The U.S. Senate passed a 10-year, $871 billion health-care reform bill that looks like a trimmed-down version of the U.S. House’s $1.1 trillion version approved in November. The Senate legislation is projected to insure more than 30 million additional Americans and promises to be the biggest expansion of health coverage since Medicare was formed in 1965. The Senate and House must now draft a compromise, and President Obama could sign the final bill this month.

Health-care companies stand to gain millions of new customers, but the measure also subjects them to new taxes and other fees. The drug industry agreed to pay $80 billion in taxes over the next 10 years, though it could be forced to renegotiate its share of the burden, possibly paying up to $20 billion more.
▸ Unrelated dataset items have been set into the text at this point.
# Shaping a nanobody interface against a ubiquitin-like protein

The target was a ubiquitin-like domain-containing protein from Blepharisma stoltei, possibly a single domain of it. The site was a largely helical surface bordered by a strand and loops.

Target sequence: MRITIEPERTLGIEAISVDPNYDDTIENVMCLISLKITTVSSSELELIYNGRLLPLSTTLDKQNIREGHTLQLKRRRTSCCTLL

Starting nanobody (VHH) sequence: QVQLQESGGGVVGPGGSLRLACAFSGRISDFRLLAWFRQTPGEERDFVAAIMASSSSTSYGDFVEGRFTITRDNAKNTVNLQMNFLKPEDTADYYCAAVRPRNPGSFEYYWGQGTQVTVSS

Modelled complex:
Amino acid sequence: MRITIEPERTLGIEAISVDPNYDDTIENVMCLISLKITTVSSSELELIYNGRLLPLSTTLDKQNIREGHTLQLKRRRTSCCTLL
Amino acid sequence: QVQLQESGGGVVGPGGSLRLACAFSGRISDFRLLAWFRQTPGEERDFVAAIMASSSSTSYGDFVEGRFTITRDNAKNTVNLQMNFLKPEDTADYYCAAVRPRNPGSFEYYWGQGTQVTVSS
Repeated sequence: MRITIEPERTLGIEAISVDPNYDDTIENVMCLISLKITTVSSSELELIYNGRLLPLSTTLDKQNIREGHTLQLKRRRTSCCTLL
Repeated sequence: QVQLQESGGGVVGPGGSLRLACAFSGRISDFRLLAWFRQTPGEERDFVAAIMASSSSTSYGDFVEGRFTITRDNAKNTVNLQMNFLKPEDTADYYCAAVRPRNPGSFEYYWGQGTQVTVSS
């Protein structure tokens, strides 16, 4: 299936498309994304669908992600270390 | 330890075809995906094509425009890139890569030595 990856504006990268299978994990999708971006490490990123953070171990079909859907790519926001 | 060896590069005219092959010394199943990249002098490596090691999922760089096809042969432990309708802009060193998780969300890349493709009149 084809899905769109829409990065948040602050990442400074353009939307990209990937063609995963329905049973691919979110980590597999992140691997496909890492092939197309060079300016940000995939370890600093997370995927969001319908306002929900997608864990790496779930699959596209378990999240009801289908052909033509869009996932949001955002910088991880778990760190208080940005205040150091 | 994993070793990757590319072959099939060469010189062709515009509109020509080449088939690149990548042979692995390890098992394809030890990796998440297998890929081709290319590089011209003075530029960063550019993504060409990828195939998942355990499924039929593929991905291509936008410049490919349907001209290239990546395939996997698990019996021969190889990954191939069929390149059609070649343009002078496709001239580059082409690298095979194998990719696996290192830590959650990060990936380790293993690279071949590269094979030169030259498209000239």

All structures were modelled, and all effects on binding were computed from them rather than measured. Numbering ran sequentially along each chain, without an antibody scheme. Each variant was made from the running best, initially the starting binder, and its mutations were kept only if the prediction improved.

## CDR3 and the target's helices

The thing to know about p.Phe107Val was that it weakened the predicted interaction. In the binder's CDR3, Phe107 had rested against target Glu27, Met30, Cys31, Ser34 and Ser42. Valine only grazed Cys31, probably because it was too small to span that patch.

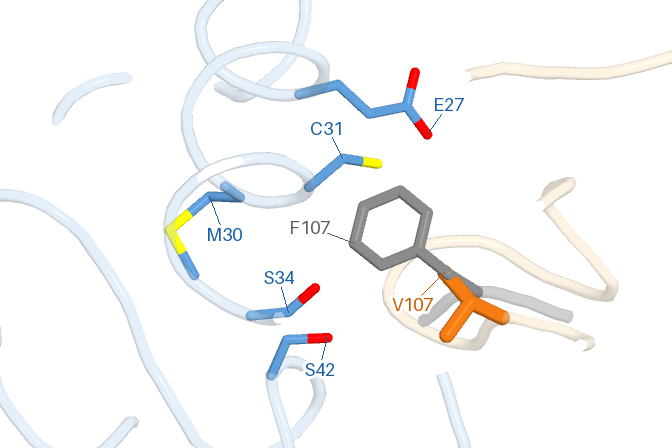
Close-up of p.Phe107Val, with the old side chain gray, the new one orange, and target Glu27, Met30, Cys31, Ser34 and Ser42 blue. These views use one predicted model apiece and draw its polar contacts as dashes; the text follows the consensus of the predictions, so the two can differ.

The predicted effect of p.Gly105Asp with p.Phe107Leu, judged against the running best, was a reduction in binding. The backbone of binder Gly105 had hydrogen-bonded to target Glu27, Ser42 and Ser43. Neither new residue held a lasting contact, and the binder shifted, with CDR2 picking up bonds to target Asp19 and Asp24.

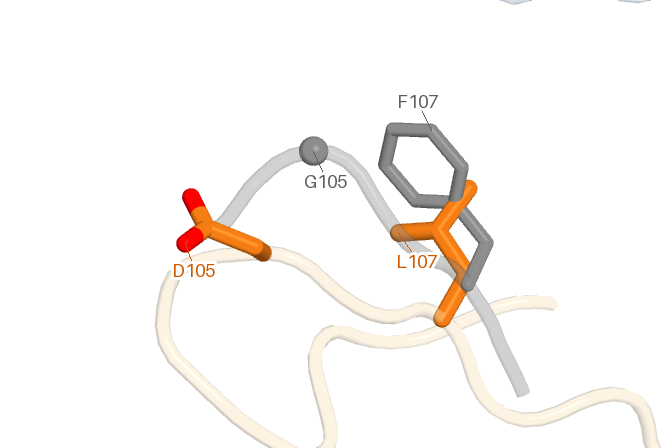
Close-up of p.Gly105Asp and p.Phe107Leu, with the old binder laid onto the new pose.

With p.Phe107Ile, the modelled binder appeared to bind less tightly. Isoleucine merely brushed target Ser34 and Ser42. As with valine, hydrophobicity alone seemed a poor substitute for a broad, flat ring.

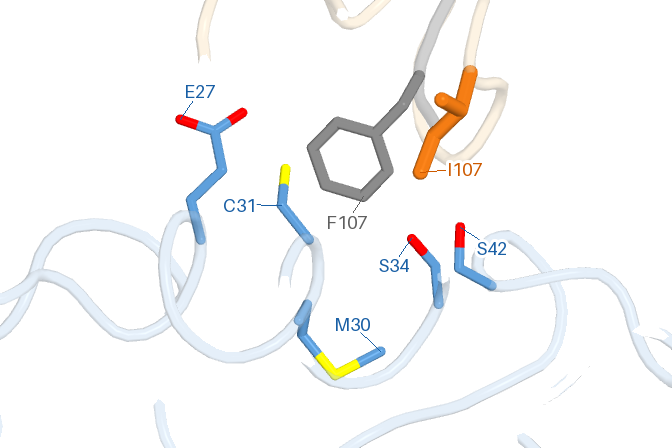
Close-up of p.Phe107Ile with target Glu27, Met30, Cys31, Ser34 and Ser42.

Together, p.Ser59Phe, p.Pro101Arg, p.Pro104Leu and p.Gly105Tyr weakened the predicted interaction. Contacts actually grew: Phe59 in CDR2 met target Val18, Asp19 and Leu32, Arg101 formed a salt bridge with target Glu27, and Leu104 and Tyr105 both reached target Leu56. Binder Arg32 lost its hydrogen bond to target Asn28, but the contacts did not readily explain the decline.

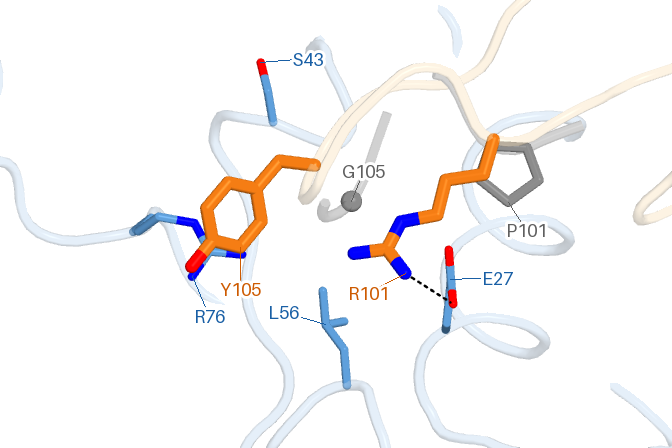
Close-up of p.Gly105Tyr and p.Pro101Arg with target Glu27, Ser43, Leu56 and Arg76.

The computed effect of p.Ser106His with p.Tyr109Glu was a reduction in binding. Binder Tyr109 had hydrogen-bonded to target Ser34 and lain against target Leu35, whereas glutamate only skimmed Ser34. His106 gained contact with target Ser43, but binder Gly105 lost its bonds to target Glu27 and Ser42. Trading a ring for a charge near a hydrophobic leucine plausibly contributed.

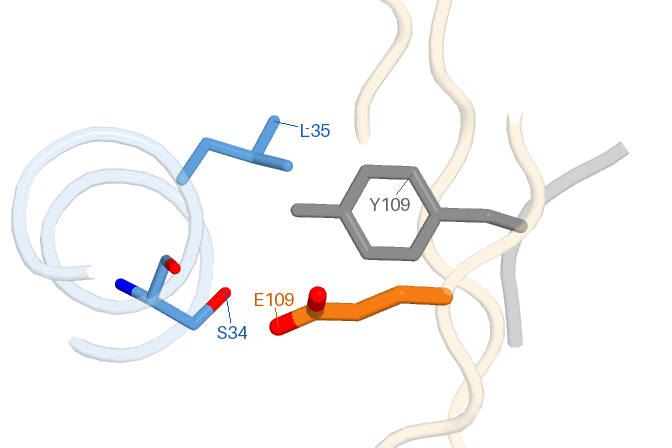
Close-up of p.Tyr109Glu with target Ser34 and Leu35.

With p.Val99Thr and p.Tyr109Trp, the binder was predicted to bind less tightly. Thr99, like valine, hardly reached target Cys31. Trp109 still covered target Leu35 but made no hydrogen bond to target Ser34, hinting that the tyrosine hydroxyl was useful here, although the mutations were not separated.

The Senate version includes a provision to delay taxes on insurers and device makers by one year. Taxes for insurers amount to about $70 billion. Both bills propose to prevent insurers from allocating more than 15% or 20% of revenue to administrative costs and profits.

The bill provides a framework for implementing biosimilar drugs, though the patent shelter of 12 years extends much longer than the range of five to seven years proposed by the Obama Administration. Overall, the bill looks like good news for Focus List Buy Hospira ($51; HSP), a producer of copycat versions of biotech medications in Europe. But for most generic drugmakers looking for provisions that would boost the use of traditional generics, the bills offer little balm.

The effect on traditional drugmakers is difficult to determine. Will the costs of extra taxes and possible price caps offset the increase in customers? Only time will tell. The biggest issue for health insurers revolves around the creation of a public insurance plan. The Senate bill does not include a public option, but the House bill does, and nobody knows how the compromise bill will shake up. For now, investors should feel comfortable buying Hospira and our other recommended health-care stocks. It is too early to either rejoice or panic, as the final legislation could wind up drastically different than either current bill.

  RANK CHANGES
No changes were made this week in Dow Theory Forecasts.